◆ DIRECTIONS FOR THIS TASK
Every record is to be duplicated exactly as it reads, without its images.

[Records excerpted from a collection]
Start of Block
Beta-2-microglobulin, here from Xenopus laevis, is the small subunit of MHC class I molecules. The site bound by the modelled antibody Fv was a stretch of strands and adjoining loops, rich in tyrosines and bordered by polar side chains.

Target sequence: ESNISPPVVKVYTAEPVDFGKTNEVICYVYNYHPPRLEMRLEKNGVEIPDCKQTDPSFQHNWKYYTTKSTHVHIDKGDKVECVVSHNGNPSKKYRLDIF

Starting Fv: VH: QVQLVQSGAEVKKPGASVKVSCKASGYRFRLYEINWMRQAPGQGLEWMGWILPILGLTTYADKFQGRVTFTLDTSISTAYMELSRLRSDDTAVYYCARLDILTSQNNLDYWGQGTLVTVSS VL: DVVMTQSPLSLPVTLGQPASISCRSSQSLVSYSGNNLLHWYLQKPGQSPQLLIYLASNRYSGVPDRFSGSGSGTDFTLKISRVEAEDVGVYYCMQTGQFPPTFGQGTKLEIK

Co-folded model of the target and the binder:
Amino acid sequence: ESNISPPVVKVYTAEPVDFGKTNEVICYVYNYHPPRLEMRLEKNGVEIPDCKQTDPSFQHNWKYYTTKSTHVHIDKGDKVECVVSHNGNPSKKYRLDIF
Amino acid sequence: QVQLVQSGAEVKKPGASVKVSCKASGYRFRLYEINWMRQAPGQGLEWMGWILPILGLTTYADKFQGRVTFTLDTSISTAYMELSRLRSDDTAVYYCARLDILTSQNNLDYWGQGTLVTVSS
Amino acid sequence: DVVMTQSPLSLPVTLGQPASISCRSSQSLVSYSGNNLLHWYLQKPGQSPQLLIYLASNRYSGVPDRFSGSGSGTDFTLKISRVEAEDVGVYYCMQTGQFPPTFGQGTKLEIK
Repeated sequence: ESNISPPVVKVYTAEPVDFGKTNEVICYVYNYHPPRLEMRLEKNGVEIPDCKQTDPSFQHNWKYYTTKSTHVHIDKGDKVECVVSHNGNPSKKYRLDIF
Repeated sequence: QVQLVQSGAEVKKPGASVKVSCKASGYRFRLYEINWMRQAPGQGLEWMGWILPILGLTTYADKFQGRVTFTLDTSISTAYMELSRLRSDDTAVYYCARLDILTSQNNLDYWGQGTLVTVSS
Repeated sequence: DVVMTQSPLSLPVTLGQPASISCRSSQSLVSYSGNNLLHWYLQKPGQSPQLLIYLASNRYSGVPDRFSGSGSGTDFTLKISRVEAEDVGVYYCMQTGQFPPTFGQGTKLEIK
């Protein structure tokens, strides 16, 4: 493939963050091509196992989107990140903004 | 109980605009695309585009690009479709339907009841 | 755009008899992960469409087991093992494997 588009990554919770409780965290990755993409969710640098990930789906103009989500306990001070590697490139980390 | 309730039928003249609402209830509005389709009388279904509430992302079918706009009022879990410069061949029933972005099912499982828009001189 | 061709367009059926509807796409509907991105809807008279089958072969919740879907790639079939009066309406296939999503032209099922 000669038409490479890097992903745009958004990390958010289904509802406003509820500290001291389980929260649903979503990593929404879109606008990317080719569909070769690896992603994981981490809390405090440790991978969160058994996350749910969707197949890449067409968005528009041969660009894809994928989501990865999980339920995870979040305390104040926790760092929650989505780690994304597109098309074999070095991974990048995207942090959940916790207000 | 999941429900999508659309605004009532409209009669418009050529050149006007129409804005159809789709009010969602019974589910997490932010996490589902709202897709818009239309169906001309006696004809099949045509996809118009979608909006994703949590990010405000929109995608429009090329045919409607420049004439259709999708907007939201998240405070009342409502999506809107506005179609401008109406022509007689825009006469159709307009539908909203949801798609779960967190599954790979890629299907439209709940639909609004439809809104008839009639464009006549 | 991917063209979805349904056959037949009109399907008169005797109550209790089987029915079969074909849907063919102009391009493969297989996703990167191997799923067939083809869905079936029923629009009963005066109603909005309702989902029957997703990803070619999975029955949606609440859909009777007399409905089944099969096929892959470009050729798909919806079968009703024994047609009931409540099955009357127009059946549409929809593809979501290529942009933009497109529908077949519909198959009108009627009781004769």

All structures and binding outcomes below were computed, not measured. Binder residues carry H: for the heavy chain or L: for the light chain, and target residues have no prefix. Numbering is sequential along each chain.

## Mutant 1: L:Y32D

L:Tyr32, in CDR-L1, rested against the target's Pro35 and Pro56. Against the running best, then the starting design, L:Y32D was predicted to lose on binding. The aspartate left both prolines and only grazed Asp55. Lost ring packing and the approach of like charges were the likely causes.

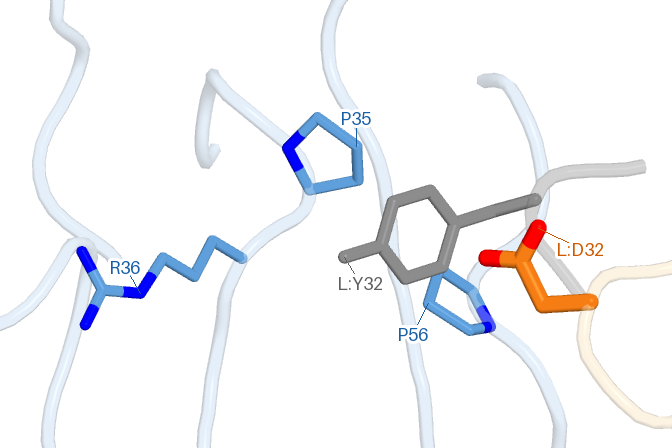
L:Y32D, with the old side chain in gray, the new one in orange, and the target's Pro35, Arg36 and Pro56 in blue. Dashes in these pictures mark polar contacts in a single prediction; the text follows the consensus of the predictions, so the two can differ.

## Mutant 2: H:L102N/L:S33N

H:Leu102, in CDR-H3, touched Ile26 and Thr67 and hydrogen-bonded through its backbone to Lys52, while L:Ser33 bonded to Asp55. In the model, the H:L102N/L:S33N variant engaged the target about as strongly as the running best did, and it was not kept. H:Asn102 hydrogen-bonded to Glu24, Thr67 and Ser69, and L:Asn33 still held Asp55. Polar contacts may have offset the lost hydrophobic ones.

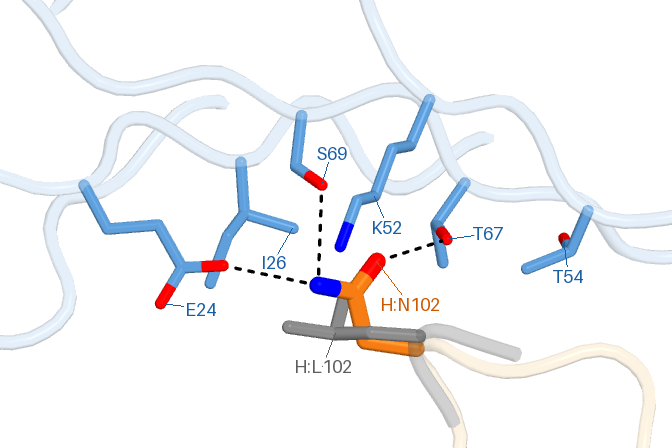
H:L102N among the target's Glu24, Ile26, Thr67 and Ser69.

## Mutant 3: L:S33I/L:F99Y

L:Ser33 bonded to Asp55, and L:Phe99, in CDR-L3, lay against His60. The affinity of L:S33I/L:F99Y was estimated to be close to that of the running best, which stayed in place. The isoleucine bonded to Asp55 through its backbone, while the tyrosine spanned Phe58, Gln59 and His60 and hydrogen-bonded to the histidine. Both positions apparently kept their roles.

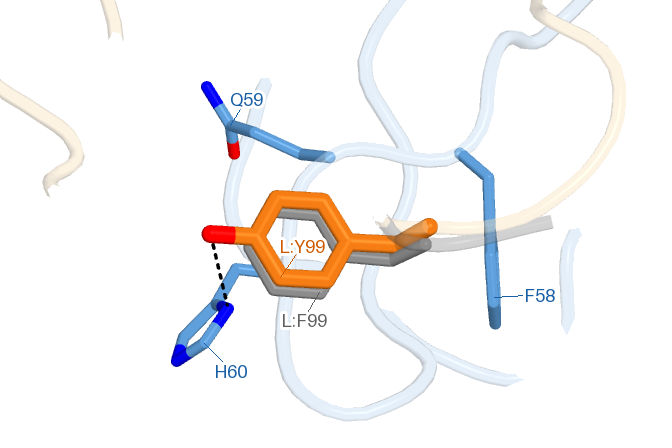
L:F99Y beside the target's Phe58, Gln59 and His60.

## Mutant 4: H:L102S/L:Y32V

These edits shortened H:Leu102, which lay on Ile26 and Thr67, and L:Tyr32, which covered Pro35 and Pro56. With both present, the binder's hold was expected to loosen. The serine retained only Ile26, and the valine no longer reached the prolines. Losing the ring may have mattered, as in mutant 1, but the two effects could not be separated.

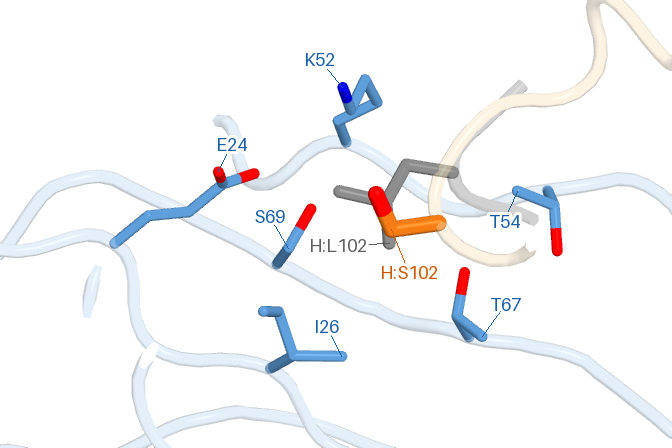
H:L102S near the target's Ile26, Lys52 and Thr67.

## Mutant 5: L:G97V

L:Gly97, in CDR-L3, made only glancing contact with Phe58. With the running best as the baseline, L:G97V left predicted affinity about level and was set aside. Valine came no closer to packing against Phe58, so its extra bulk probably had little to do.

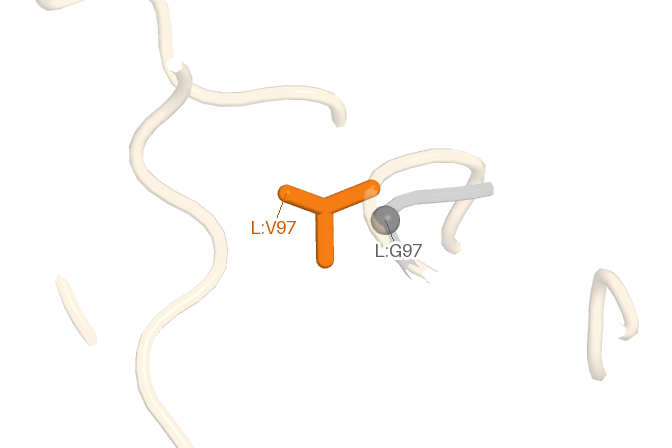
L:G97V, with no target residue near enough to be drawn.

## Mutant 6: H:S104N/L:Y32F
End of Block
◆ RESPONSE TO THIS EXERCISE
Beta-2-microglobulin, here from Xenopus laevis, is the small subunit of MHC class I molecules. The site bound by the modelled antibody Fv was a stretch of strands and adjoining loops, rich in tyrosines and bordered by polar side chains.

Target sequence: ESNISPPVVKVYTAEPVDFGKTNEVICYVYNYHPPRLEMRLEKNGVEIPDCKQTDPSFQHNWKYYTTKSTHVHIDKGDKVECVVSHNGNPSKKYRLDIF

Starting Fv: VH: QVQLVQSGAEVKKPGASVKVSCKASGYRFRLYEINWMRQAPGQGLEWMGWILPILGLTTYADKFQGRVTFTLDTSISTAYMELSRLRSDDTAVYYCARLDILTSQNNLDYWGQGTLVTVSS VL: DVVMTQSPLSLPVTLGQPASISCRSSQSLVSYSGNNLLHWYLQKPGQSPQLLIYLASNRYSGVPDRFSGSGSGTDFTLKISRVEAEDVGVYYCMQTGQFPPTFGQGTKLEIK

Co-folded model of the target and the binder:
Amino acid sequence: ESNISPPVVKVYTAEPVDFGKTNEVICYVYNYHPPRLEMRLEKNGVEIPDCKQTDPSFQHNWKYYTTKSTHVHIDKGDKVECVVSHNGNPSKKYRLDIF
Amino acid sequence: QVQLVQSGAEVKKPGASVKVSCKASGYRFRLYEINWMRQAPGQGLEWMGWILPILGLTTYADKFQGRVTFTLDTSISTAYMELSRLRSDDTAVYYCARLDILTSQNNLDYWGQGTLVTVSS
Amino acid sequence: DVVMTQSPLSLPVTLGQPASISCRSSQSLVSYSGNNLLHWYLQKPGQSPQLLIYLASNRYSGVPDRFSGSGSGTDFTLKISRVEAEDVGVYYCMQTGQFPPTFGQGTKLEIK
Repeated sequence: ESNISPPVVKVYTAEPVDFGKTNEVICYVYNYHPPRLEMRLEKNGVEIPDCKQTDPSFQHNWKYYTTKSTHVHIDKGDKVECVVSHNGNPSKKYRLDIF
Repeated sequence: QVQLVQSGAEVKKPGASVKVSCKASGYRFRLYEINWMRQAPGQGLEWMGWILPILGLTTYADKFQGRVTFTLDTSISTAYMELSRLRSDDTAVYYCARLDILTSQNNLDYWGQGTLVTVSS
Repeated sequence: DVVMTQSPLSLPVTLGQPASISCRSSQSLVSYSGNNLLHWYLQKPGQSPQLLIYLASNRYSGVPDRFSGSGSGTDFTLKISRVEAEDVGVYYCMQTGQFPPTFGQGTKLEIK
């Protein structure tokens, strides 16, 4: 493939963050091509196992989107990140903004 | 109980605009695309585009690009479709339907009841 | 755009008899992960469409087991093992494997 588009990554919770409780965290990755993409969710640098990930789906103009989500306990001070590697490139980390 | 309730039928003249609402209830509005389709009388279904509430992302079918706009009022879990410069061949029933972005099912499982828009001189 | 061709367009059926509807796409509907991105809807008279089958072969919740879907790639079939009066309406296939999503032209099922 000669038409490479890097992903745009958004990390958010289904509802406003509820500290001291389980929260649903979503990593929404879109606008990317080719569909070769690896992603994981981490809390405090440790991978969160058994996350749910969707197949890449067409968005528009041969660009894809994928989501990865999980339920995870979040305390104040926790760092929650989505780690994304597109098309074999070095991974990048995207942090959940916790207000 | 999941429900999508659309605004009532409209009669418009050529050149006007129409804005159809789709009010969602019974589910997490932010996490589902709202897709818009239309169906001309006696004809099949045509996809118009979608909006994703949590990010405000929109995608429009090329045919409607420049004439259709999708907007939201998240405070009342409502999506809107506005179609401008109406022509007689825009006469159709307009539908909203949801798609779960967190599954790979890629299907439209709940639909609004439809809104008839009639464009006549 | 991917063209979805349904056959037949009109399907008169005797109550209790089987029915079969074909849907063919102009391009493969297989996703990167191997799923067939083809869905079936029923629009009963005066109603909005309702989902029957997703990803070619999975029955949606609440859909009777007399409905089944099969096929892959470009050729798909919806079968009703024994047609009931409540099955009357127009059946549409929809593809979501290529942009933009497109529908077949519909198959009108009627009781004769």

All structures and binding outcomes below were computed, not measured. Binder residues carry H: for the heavy chain or L: for the light chain, and target residues have no prefix. Numbering is sequential along each chain.

## Mutant 1: L:Y32D

L:Tyr32, in CDR-L1, rested against the target's Pro35 and Pro56. Against the running best, then the starting design, L:Y32D was predicted to lose on binding. The aspartate left both prolines and only grazed Asp55. Lost ring packing and the approach of like charges were the likely causes.

L:Y32D, with the old side chain in gray, the new one in orange, and the target's Pro35, Arg36 and Pro56 in blue. Dashes in these pictures mark polar contacts in a single prediction; the text follows the consensus of the predictions, so the two can differ.

## Mutant 2: H:L102N/L:S33N

H:Leu102, in CDR-H3, touched Ile26 and Thr67 and hydrogen-bonded through its backbone to Lys52, while L:Ser33 bonded to Asp55. In the model, the H:L102N/L:S33N variant engaged the target about as strongly as the running best did, and it was not kept. H:Asn102 hydrogen-bonded to Glu24, Thr67 and Ser69, and L:Asn33 still held Asp55. Polar contacts may have offset the lost hydrophobic ones.

H:L102N among the target's Glu24, Ile26, Thr67 and Ser69.

## Mutant 3: L:S33I/L:F99Y

L:Ser33 bonded to Asp55, and L:Phe99, in CDR-L3, lay against His60. The affinity of L:S33I/L:F99Y was estimated to be close to that of the running best, which stayed in place. The isoleucine bonded to Asp55 through its backbone, while the tyrosine spanned Phe58, Gln59 and His60 and hydrogen-bonded to the histidine. Both positions apparently kept their roles.

L:F99Y beside the target's Phe58, Gln59 and His60.

## Mutant 4: H:L102S/L:Y32V

These edits shortened H:Leu102, which lay on Ile26 and Thr67, and L:Tyr32, which covered Pro35 and Pro56. With both present, the binder's hold was expected to loosen. The serine retained only Ile26, and the valine no longer reached the prolines. Losing the ring may have mattered, as in mutant 1, but the two effects could not be separated.

H:L102S near the target's Ile26, Lys52 and Thr67.

## Mutant 5: L:G97V

L:Gly97, in CDR-L3, made only glancing contact with Phe58. With the running best as the baseline, L:G97V left predicted affinity about level and was set aside. Valine came no closer to packing against Phe58, so its extra bulk probably had little to do.

L:G97V, with no target residue near enough to be drawn.

## Mutant 6: H:S104N/L:Y32F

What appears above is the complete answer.